*** Block opens ***
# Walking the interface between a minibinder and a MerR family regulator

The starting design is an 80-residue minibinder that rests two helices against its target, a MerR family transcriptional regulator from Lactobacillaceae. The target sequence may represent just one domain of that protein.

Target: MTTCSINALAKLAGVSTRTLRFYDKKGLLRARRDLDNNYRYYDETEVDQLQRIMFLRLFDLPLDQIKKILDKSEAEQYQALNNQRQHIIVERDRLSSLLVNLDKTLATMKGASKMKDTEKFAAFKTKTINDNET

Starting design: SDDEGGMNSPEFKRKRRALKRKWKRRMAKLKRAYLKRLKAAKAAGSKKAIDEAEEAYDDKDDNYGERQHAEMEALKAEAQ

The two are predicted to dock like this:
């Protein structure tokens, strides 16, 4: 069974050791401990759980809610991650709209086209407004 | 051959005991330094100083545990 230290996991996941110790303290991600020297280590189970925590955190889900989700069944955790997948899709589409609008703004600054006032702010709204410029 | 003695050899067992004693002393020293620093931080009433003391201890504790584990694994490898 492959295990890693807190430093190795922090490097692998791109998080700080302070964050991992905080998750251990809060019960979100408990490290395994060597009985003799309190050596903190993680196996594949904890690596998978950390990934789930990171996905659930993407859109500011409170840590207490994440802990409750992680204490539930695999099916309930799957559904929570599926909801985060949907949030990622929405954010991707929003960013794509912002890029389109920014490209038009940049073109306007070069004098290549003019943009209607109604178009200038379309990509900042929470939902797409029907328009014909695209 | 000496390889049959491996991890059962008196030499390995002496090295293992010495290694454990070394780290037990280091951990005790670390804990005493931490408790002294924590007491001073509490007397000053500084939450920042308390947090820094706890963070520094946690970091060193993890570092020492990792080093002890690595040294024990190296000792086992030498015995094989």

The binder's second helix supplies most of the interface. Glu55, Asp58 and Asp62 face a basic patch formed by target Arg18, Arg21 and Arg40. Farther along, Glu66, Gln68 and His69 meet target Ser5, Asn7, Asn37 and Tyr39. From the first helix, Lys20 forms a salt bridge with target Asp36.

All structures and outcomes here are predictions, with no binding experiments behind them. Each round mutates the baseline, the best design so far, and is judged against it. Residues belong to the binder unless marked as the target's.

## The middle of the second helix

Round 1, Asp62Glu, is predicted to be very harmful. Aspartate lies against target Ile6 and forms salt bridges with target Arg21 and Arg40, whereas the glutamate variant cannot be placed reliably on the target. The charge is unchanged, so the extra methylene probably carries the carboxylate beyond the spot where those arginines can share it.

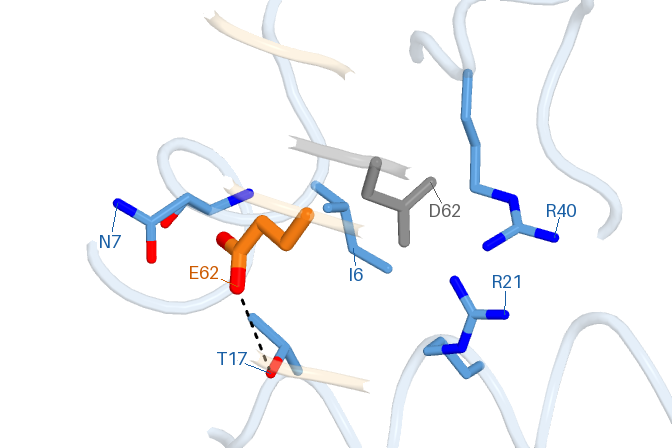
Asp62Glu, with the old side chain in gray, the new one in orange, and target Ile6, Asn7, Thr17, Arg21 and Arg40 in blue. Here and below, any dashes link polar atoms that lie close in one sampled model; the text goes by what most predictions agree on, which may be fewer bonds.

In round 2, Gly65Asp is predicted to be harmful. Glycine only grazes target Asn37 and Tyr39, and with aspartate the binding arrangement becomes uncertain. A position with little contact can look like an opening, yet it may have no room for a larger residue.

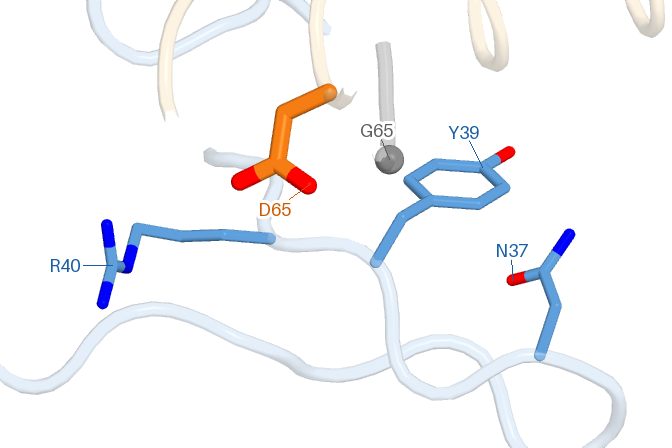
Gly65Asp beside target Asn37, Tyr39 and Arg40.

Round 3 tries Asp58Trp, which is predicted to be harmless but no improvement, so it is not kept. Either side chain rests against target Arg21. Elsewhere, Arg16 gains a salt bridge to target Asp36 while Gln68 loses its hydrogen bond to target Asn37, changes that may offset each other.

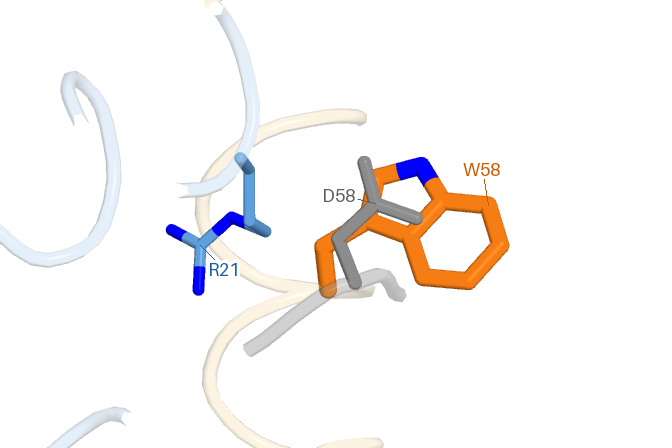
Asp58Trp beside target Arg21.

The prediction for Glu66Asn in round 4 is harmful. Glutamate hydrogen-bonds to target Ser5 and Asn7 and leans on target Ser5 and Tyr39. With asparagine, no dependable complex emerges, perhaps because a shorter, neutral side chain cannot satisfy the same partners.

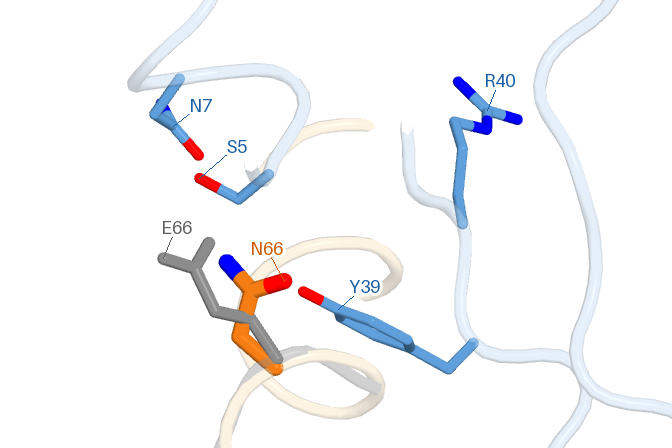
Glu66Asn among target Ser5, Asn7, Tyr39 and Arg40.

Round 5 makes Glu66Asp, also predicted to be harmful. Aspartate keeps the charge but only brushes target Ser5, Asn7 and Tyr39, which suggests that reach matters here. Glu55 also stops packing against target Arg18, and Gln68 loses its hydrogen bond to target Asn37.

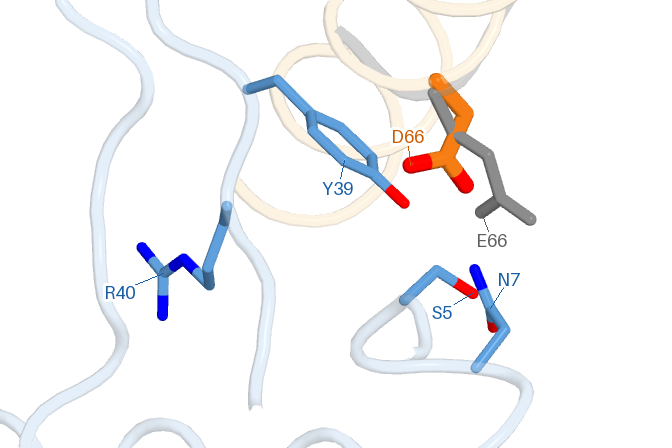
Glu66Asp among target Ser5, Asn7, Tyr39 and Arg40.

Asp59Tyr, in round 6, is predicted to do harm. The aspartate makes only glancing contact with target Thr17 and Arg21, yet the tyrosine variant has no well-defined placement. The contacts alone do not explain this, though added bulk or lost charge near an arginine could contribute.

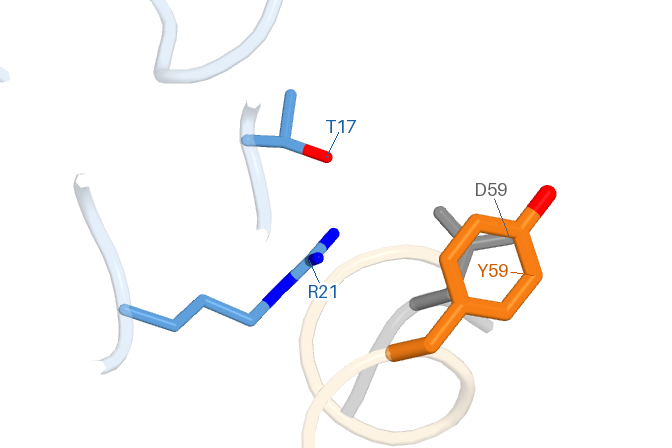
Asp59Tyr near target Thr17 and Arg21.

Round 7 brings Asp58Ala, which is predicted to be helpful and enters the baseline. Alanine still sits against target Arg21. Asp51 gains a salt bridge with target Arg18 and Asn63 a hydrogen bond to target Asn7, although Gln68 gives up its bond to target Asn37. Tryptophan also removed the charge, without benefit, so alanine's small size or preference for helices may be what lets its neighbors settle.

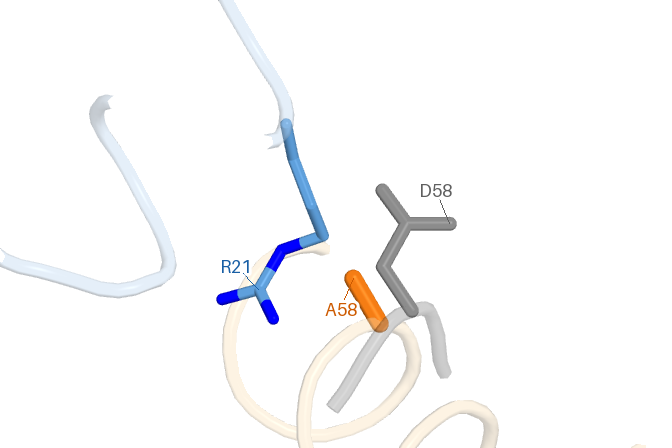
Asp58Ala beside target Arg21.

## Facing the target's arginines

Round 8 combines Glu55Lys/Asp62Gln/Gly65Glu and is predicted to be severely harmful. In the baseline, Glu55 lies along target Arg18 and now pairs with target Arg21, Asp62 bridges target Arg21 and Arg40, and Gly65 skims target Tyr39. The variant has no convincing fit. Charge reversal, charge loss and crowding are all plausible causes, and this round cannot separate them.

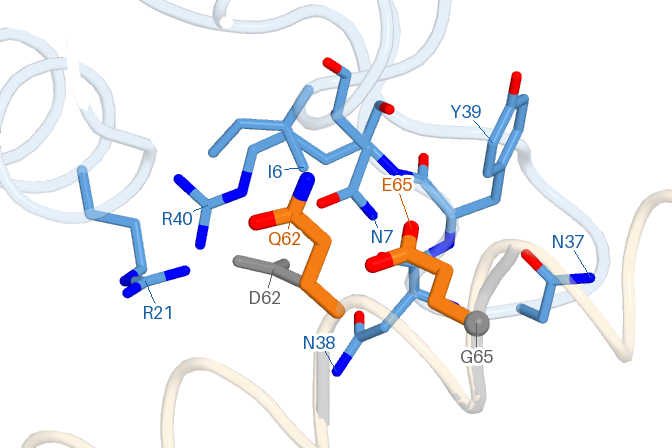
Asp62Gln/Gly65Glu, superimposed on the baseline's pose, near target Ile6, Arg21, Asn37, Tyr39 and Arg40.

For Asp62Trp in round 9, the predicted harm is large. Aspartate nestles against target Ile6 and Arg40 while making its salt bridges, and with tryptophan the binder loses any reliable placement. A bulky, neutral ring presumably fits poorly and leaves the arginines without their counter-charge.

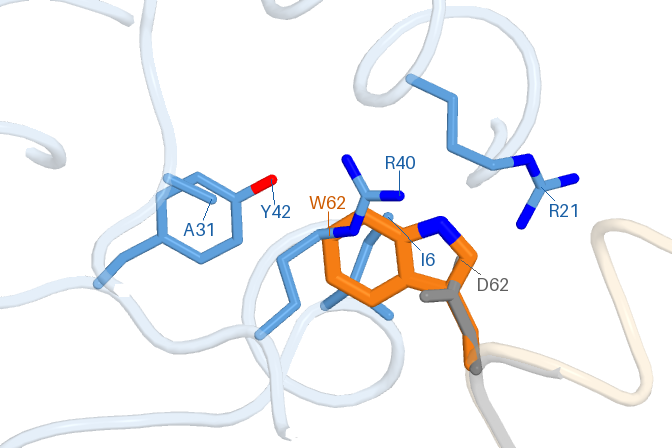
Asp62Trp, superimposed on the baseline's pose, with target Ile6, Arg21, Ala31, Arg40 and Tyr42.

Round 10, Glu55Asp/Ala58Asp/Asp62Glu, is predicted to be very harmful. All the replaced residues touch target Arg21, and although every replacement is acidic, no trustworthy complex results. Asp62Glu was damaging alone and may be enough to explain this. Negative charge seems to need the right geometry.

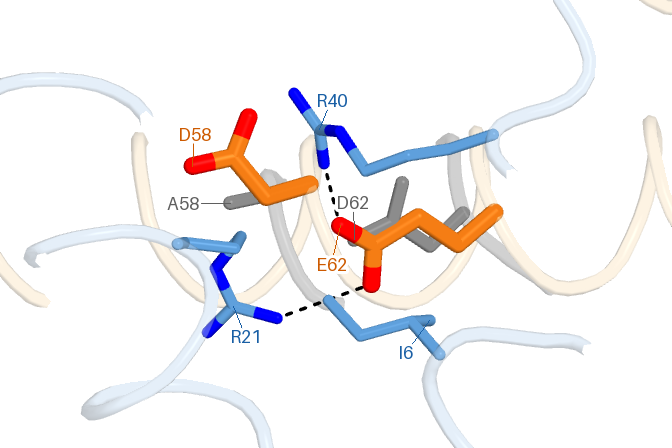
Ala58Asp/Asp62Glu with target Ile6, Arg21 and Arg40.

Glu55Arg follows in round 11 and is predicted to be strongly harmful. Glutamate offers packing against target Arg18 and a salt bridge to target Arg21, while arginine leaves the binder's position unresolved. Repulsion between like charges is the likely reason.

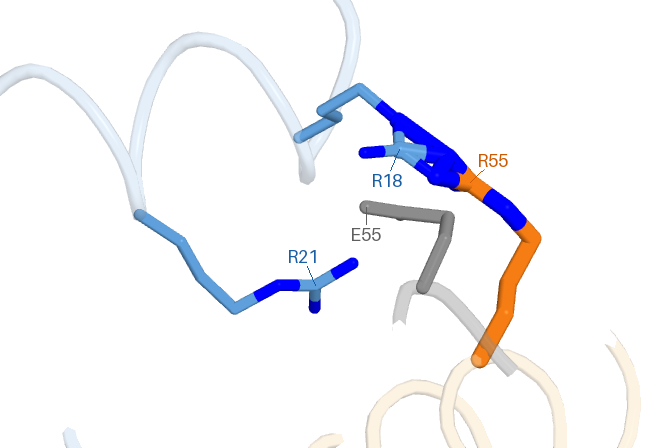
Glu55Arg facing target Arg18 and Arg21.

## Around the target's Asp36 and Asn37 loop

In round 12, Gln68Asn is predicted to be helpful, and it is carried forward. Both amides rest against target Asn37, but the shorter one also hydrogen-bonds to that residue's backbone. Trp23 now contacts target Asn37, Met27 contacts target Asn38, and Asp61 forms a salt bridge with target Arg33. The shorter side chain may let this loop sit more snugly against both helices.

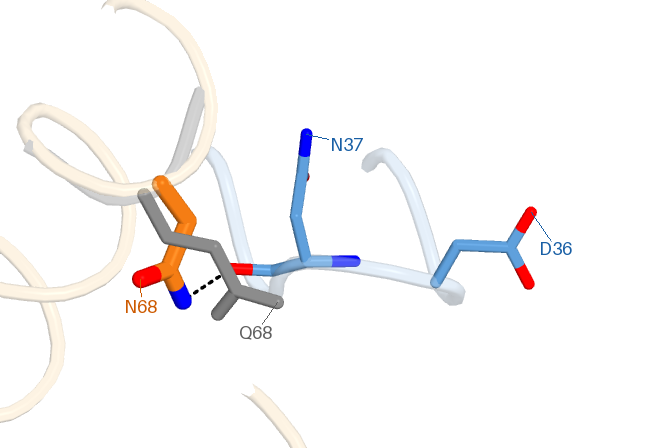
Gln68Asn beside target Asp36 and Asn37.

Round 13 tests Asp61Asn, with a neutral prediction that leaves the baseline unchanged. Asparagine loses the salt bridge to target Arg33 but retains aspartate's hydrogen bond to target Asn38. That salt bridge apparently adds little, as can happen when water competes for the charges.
*** Block closes ***
*** Block opens ***
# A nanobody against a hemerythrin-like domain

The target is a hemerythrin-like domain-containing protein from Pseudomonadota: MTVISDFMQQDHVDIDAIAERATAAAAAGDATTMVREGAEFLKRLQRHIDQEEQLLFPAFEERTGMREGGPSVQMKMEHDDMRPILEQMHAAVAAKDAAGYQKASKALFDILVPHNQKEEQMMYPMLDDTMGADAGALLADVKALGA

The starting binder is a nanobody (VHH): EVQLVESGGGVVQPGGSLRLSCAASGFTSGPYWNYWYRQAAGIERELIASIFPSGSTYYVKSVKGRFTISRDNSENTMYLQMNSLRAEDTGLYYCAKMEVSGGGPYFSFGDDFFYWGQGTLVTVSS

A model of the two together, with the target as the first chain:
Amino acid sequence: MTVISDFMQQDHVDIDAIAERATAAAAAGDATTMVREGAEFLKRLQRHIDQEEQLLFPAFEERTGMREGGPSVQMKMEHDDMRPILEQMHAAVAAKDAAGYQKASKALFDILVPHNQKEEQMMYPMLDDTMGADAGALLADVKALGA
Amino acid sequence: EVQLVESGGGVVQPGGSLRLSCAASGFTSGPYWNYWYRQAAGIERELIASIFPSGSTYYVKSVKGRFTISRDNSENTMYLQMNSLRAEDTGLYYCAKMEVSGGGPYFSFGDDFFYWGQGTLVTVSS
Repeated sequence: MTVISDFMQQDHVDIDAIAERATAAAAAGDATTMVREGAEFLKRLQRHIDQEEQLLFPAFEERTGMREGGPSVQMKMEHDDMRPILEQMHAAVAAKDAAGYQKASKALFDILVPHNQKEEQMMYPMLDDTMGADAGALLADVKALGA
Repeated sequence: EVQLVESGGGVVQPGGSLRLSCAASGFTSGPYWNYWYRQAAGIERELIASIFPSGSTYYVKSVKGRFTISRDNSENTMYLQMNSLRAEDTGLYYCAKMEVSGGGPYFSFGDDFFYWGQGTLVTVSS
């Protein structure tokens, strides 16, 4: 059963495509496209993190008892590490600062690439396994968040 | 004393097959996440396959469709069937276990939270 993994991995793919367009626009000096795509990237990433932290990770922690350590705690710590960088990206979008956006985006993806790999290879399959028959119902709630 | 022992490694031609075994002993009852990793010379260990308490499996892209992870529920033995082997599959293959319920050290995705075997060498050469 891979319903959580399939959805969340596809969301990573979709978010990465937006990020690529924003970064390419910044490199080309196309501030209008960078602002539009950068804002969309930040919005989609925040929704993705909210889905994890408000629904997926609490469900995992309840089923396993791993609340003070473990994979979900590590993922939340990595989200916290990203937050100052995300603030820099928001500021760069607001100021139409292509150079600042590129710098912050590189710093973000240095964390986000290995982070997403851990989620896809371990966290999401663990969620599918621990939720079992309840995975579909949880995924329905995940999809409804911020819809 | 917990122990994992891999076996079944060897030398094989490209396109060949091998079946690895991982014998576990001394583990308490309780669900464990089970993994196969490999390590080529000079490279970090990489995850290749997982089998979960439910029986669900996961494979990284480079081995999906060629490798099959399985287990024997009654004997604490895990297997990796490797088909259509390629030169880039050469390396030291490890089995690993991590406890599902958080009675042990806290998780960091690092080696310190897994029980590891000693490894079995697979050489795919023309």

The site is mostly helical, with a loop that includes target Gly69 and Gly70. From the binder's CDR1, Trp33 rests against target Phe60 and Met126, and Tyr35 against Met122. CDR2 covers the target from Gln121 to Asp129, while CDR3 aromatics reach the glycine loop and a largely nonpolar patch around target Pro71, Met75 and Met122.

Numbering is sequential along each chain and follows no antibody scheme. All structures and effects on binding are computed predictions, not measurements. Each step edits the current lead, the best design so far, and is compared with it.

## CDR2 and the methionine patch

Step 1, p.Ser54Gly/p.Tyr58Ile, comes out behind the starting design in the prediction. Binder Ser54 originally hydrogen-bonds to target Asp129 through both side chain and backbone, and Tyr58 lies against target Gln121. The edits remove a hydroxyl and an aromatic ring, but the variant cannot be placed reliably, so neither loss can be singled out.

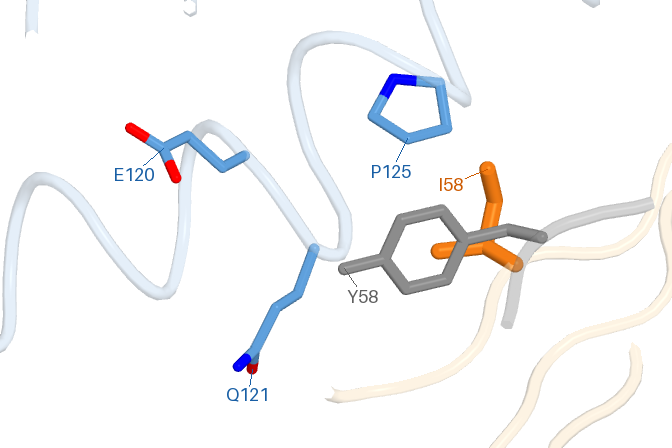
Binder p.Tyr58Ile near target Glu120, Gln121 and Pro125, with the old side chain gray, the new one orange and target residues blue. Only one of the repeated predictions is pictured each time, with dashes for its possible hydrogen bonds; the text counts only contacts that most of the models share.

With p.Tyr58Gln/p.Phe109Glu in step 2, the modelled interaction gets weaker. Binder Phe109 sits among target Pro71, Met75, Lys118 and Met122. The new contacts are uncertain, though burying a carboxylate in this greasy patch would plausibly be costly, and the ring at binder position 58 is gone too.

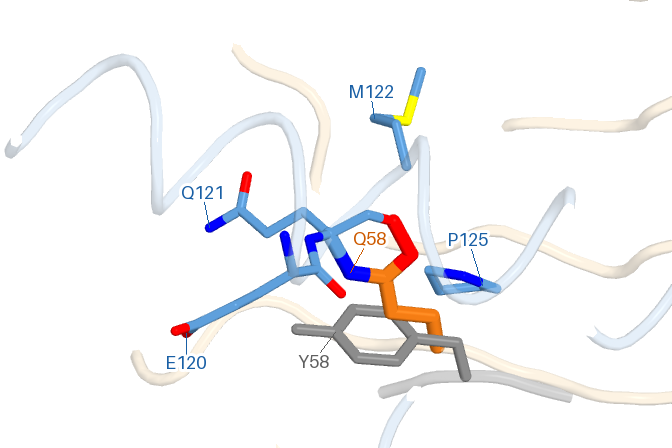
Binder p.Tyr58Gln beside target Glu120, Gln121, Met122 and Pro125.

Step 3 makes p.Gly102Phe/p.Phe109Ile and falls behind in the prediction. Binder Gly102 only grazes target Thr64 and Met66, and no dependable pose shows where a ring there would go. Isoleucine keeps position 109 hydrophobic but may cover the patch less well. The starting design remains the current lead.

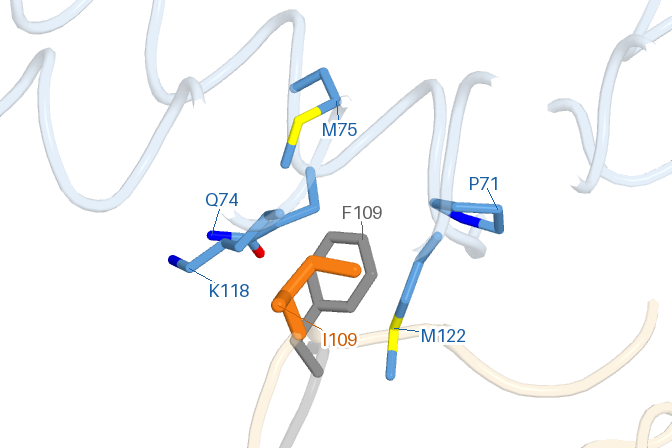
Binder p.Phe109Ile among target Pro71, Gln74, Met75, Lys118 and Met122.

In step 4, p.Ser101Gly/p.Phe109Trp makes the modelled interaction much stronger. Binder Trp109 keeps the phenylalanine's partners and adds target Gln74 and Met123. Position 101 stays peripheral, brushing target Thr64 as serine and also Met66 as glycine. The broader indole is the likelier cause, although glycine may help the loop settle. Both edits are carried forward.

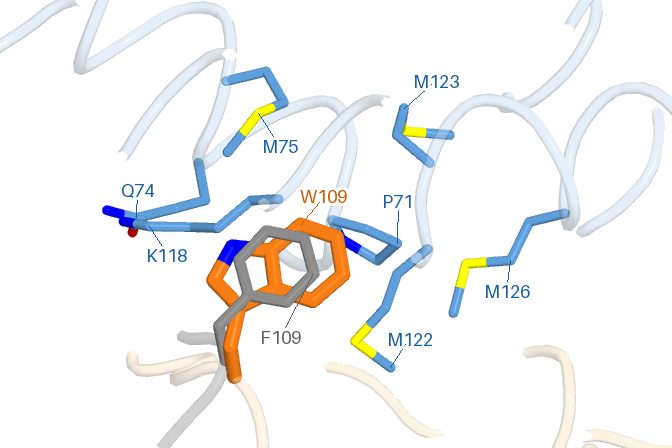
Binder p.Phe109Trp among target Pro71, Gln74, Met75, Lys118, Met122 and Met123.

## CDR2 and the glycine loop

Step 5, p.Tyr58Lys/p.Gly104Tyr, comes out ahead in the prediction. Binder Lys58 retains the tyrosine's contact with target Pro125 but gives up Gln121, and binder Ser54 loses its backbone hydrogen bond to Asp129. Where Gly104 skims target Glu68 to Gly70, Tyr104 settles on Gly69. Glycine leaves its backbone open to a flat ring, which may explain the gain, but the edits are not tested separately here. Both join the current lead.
*** Block closes ***
Aim of the exercise – From the material above, set down exactly the lines between the line holding "# Walking the" and the line holding "The two are", inclusive. Include nothing else.

Reply –
# Walking the interface between a minibinder and a MerR family regulator

The starting design is an 80-residue minibinder that rests two helices against its target, a MerR family transcriptional regulator from Lactobacillaceae. The target sequence may represent just one domain of that protein.

Target: MTTCSINALAKLAGVSTRTLRFYDKKGLLRARRDLDNNYRYYDETEVDQLQRIMFLRLFDLPLDQIKKILDKSEAEQYQALNNQRQHIIVERDRLSSLLVNLDKTLATMKGASKMKDTEKFAAFKTKTINDNET

Starting design: SDDEGGMNSPEFKRKRRALKRKWKRRMAKLKRAYLKRLKAAKAAGSKKAIDEAEEAYDDKDDNYGERQHAEMEALKAEAQ

The two are predicted to dock like this:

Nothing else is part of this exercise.